Plants of Rosa bourboniana var ‘Gruss a Teplitz’ were grown under greenhouse conditions in Rose Farm of University of the Punjab, Lahore. Uniformly sized cuttings of rose plants having 3-4 nodes were disinfected in a 0.2% (w/v) solution of Captan 50% WP to maintain sterilized conditions. These treated cuttings were raised independently in sterilized 16 kg soil medium present in 35.5 cm clay pots. Physicochemical analysis of soil revealed that it was sandy loam (in texture) having organic matter 0.72%, pH 7.6, electrical conductivity 1.66 dS m-1, nitrogen 0.035%, available phosphorus 6.5 and available potassium 100 The quantity of micronutrient including boron, manganese, iron, copper and zinc were 0.95, 20, 10, 2 and 1.2 of soil respectively. All plants were watered every second day with equal quantity of sterilized distilled water. The plants received no additional fertilizer, pest and disease control measures.

Greenhouse experiment

Eight months old potted rose plants were tagged and tested individually against all isolates of D. rosae. Just before spray, soil surface of potted plants was covered with plastic sheet to avoid the unwanted fall of pathogenic inoculum on soil surface. With the help of hand spray bottle, foliage of potted rose plants was sprayed with respective pathogenic isolates, on allotted rose plants according to the experimental design whereas, negative control received just spray of distilled sterilized water. Afterward polythene sheet was removed from soil surface. Treated rose plants were placed under translucent polythene tunnel to entrap humidity which aids pathogen attack. Each pot was provided equal quantity of distilled sterilized water every second day. Pathogen isolate which exhibited maximum disease index after 20 days post inoculation (dpi) was termed as most virulent isolate (MVI) and used for downstream trials (Figure 3).

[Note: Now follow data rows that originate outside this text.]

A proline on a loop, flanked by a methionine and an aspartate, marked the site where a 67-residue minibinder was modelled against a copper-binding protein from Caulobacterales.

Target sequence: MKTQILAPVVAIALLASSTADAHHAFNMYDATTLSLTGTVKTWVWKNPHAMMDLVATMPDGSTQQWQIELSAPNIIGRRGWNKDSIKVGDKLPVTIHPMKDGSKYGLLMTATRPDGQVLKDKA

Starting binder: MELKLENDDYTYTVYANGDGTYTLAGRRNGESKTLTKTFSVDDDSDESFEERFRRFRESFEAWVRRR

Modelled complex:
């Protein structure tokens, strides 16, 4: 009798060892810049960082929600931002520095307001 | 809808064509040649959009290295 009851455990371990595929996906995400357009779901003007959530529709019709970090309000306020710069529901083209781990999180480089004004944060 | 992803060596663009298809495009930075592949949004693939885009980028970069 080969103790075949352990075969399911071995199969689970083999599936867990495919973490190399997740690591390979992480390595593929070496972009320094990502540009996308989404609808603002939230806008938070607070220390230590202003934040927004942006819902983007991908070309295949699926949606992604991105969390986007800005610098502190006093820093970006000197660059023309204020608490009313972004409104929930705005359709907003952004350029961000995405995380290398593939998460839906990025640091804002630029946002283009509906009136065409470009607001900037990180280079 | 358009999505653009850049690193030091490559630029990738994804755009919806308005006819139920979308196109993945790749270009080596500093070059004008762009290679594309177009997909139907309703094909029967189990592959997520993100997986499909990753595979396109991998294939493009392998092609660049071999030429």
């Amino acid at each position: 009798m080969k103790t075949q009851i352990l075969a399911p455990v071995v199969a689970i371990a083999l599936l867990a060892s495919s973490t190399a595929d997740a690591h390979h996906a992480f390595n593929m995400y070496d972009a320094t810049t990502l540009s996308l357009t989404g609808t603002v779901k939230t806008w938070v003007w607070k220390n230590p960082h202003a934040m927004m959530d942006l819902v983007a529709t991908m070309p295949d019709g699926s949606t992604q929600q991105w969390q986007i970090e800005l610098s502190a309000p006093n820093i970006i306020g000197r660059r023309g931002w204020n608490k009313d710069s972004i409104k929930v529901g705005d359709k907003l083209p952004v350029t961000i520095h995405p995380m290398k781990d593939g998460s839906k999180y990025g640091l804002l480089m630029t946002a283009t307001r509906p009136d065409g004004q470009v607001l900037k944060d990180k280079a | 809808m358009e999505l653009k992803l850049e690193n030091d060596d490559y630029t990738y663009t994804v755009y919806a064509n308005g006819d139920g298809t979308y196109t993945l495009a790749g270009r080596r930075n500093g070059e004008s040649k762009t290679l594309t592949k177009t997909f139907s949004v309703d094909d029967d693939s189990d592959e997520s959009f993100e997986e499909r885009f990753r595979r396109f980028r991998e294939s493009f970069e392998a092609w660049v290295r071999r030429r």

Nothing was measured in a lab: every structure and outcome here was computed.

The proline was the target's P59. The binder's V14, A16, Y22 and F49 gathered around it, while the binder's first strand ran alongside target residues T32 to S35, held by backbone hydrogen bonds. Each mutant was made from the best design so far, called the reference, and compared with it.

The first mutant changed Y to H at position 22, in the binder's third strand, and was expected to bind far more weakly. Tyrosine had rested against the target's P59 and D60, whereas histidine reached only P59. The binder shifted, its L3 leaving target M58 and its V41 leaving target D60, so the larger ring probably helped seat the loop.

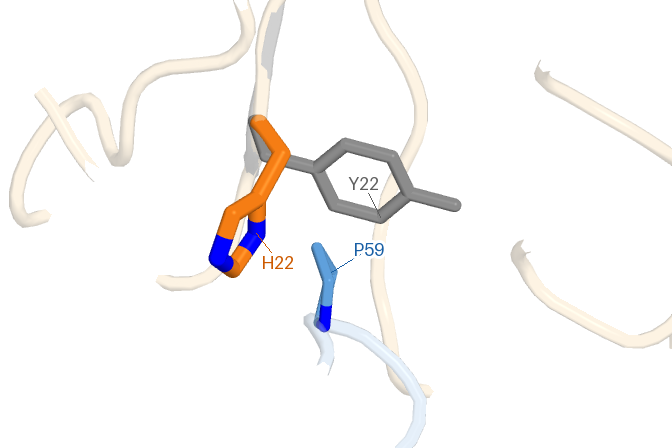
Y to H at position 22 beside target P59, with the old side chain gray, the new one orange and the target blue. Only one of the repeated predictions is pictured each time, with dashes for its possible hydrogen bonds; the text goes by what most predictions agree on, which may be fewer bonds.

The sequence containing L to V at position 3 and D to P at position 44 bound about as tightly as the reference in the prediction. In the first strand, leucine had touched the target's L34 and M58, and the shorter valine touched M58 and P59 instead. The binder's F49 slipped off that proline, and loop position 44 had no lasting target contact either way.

Figure 3: a) Incidence of black spot disease of rose in different districts of province Punjab. b) Index of black spot disease of roses in different districts of province Punjab. c) Mortality of rose plants due to black spot disease in different districts of province Punjab.

Statistical analysis

All relevant data were statistically analyzed by performing ANOVA and Duncan’s multiple range test (DMRT) using computer aided program DSAASTAT (Onofri Italy).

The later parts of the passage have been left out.